OSI's final revenge

Sean Donelan sean at donelan.com
Sat Jun 15 06:15:47 UTC 2002



On Fri, 14 Jun 2002, Robert Mathews wrote:
> applications.  Sourcefire founder Martin Roesch and other experts say that
> the problem is being investigated by tech firms, private researchers, and
> government agencies.  The National Infrastructure Protection Board's
> Debbie Weierman notes that her agency has been collaborating with experts
> from the NSA, the Federal Computer Incident Response Center, CERT, private
> groups, and others since March to see how widespread the ASN.1 flaw is.
> Microsoft, Lucent, and Oracle are among the private-sector companies that
> have investigated or are investigating how their products may be affected

I'm certain the best people are working on this, but once again Steve
Bellovin scooped them all nearly a decade ago.

In the early 1990's myself and several other people were developing the
Z39.50 Information Retrieval protocol, including Bob Waldstein from Bell
Labs.  Like many other ISO/OSI protocols, Z39.50 used ASN.1 as the
protocol description language.  At first all of us tried using the
existing ASN.1 tools, commercial and public domain.  We found problems
with essentially all of the available ASN.1 compilers and libraries in the
1990's.  In 1992 we didn't think of calling it a security flaw, we just
called it bad code.

We needed to pass the Z39.50/ASN.1 protocol through Bellovin's fancy
firewalls (see his book) which created an interesting conflict.
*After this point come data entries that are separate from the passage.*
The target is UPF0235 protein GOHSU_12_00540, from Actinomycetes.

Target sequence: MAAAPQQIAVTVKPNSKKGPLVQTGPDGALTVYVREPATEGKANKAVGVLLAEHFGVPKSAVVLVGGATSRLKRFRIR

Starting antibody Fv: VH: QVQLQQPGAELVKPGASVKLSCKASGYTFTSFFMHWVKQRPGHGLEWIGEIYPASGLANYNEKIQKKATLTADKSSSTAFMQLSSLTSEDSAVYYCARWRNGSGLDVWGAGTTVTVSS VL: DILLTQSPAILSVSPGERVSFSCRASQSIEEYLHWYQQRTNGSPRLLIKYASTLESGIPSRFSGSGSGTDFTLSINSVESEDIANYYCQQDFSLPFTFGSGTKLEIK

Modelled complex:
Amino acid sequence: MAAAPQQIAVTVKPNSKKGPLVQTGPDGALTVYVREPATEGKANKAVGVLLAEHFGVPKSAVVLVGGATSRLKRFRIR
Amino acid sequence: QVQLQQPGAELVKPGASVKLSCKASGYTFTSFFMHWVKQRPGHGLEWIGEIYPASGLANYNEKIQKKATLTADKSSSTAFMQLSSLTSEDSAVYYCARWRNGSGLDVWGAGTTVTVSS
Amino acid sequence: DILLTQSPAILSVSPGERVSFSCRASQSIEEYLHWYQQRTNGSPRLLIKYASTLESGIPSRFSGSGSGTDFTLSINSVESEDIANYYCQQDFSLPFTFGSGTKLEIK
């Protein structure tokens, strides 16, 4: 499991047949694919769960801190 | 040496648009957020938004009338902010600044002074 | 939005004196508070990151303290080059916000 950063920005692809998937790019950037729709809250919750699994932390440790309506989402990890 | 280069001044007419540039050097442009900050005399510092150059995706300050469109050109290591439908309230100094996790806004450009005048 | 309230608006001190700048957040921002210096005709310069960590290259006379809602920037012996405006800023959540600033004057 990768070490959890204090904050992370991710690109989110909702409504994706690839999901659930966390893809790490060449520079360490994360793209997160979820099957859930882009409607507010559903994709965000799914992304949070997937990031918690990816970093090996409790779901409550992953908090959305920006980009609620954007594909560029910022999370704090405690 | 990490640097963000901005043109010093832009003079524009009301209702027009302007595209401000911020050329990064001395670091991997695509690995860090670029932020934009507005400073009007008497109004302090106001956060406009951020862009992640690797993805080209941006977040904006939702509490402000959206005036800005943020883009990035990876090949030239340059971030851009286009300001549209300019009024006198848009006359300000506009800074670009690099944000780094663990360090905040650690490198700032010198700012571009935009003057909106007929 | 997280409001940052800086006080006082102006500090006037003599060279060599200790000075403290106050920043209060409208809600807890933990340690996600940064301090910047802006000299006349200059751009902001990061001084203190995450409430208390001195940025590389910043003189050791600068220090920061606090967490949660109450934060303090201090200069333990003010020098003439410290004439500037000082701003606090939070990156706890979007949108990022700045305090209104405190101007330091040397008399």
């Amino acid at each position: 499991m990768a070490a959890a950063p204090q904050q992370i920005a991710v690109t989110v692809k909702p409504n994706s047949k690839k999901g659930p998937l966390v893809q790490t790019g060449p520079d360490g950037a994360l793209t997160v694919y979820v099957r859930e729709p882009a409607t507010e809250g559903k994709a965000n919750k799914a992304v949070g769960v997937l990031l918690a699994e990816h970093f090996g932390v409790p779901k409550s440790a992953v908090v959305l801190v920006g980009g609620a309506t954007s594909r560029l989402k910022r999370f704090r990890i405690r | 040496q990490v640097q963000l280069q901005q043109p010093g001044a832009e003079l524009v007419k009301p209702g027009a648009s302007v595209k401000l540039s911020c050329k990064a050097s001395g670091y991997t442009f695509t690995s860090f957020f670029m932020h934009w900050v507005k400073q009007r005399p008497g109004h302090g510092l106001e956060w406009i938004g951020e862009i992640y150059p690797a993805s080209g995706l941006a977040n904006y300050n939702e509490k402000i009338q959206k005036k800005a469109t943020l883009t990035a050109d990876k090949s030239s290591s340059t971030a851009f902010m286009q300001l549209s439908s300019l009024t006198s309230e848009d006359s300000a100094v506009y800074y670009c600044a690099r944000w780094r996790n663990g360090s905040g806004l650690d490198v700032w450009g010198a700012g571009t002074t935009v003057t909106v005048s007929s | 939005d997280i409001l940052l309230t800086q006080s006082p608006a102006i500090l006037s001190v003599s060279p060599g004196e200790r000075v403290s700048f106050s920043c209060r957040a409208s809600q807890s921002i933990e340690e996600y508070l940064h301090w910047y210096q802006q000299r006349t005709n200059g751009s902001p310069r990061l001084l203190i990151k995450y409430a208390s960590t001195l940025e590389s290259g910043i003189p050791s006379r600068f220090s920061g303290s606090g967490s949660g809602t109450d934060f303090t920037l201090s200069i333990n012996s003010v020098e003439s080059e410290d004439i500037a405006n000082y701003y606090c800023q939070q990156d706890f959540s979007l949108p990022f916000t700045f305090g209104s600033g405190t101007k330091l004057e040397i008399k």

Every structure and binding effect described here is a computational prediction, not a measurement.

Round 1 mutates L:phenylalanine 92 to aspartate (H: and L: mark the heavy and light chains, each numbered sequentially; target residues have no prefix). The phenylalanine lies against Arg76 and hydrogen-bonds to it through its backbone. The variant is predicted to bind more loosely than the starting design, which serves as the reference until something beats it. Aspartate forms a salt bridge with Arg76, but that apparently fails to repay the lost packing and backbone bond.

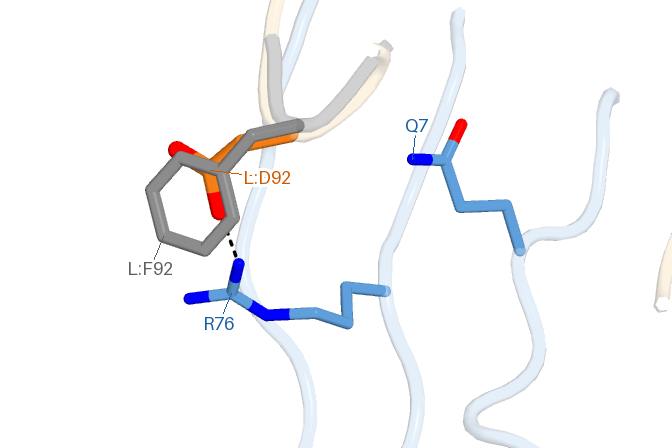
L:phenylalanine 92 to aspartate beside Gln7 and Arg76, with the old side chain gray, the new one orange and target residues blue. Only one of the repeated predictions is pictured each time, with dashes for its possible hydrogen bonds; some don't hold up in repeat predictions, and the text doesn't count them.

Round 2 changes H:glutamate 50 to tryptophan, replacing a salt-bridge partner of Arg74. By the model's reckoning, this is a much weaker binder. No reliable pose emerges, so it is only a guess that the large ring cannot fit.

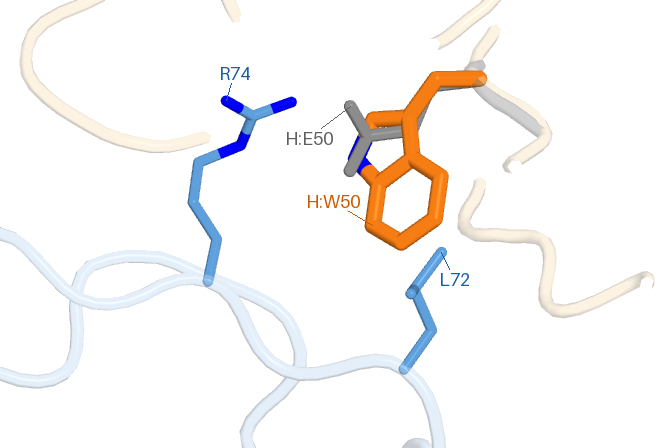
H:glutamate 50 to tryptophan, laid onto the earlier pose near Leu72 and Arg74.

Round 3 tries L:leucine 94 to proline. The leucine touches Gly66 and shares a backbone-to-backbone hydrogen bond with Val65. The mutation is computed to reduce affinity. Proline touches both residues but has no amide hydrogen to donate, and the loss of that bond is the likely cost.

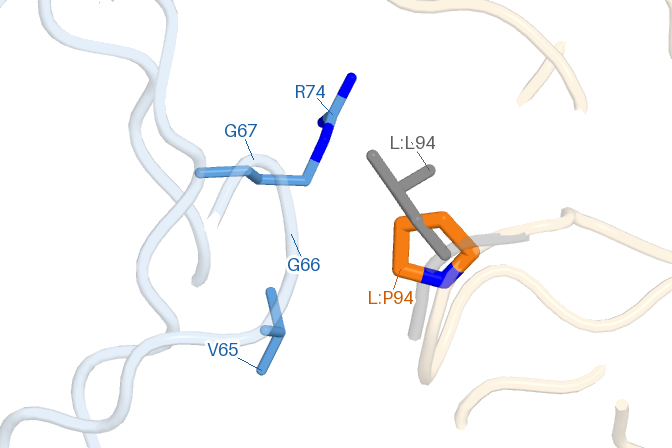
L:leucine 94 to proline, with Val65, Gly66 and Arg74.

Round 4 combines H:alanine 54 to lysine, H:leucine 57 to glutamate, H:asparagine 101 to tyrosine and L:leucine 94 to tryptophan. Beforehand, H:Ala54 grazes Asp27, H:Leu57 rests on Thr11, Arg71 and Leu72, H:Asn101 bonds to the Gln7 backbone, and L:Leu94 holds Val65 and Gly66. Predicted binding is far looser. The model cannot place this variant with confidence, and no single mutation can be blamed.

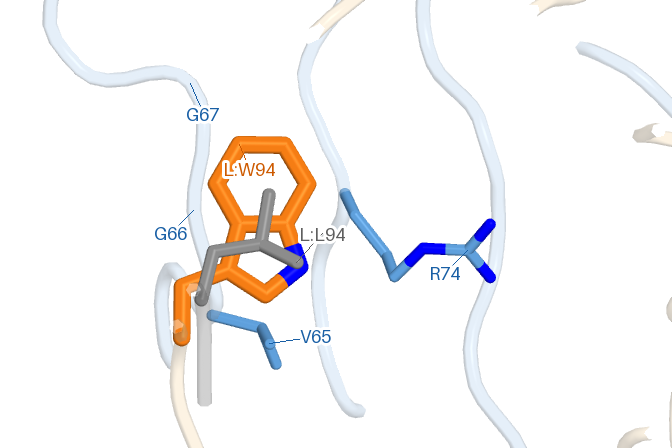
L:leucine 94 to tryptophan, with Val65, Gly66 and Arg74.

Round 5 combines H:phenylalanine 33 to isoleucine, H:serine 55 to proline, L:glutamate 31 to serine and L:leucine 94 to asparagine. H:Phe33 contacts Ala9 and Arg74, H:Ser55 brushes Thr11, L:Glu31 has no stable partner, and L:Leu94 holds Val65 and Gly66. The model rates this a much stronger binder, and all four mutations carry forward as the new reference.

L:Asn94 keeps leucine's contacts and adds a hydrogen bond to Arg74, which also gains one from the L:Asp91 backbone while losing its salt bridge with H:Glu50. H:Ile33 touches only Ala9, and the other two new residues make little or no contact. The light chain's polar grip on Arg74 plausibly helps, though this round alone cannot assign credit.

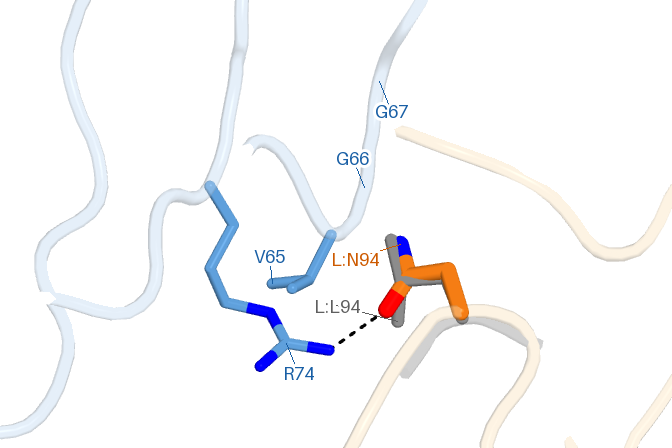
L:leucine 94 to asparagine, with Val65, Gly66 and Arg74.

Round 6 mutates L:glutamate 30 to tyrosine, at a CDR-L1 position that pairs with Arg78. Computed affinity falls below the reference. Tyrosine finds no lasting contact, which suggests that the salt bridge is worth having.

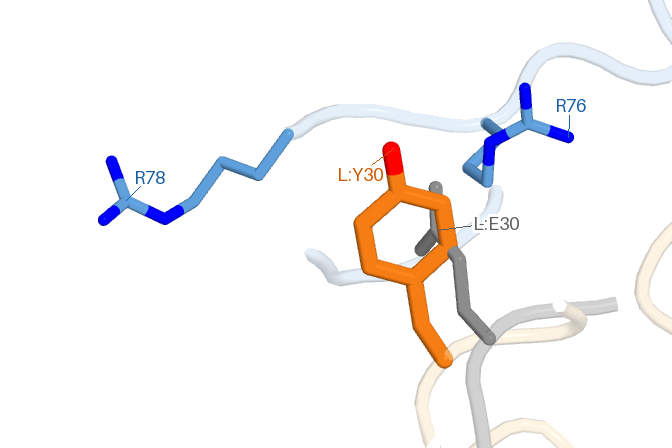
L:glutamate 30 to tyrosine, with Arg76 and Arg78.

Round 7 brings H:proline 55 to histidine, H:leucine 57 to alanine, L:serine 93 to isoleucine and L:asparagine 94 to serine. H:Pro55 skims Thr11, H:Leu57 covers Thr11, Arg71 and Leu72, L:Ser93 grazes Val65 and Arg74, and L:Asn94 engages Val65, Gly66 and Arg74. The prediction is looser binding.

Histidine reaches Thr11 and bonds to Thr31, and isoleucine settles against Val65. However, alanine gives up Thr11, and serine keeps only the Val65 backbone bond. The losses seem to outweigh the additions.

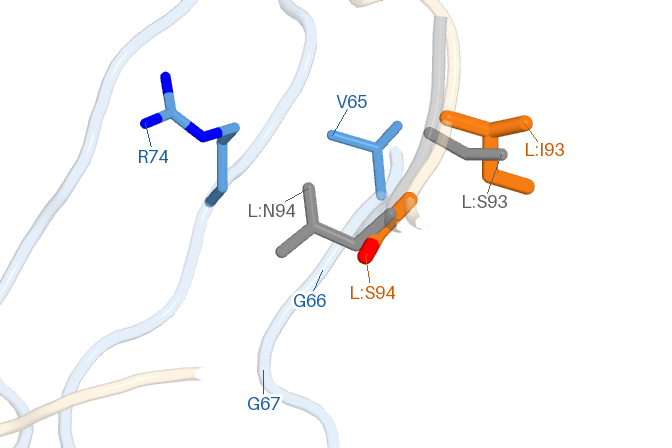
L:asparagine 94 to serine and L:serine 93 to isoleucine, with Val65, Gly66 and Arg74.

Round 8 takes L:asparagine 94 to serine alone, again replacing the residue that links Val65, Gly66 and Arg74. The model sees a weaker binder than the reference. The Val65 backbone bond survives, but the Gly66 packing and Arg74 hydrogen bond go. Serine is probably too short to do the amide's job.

Firewalls
should be very simple devices, and ASN.1 can be complex. Despite
Bellovin's misgivings, we got Z39.50/ASN.1 through his firewalls.

Imagine if the US Government's GOSIP procurement policy had worked in
in the 1980's.  Instead of a few protocols like SNMP and Z39.50, every
network protocol followed the OSI model and used ASN.1 for the session
layer, presentation layer and application layer.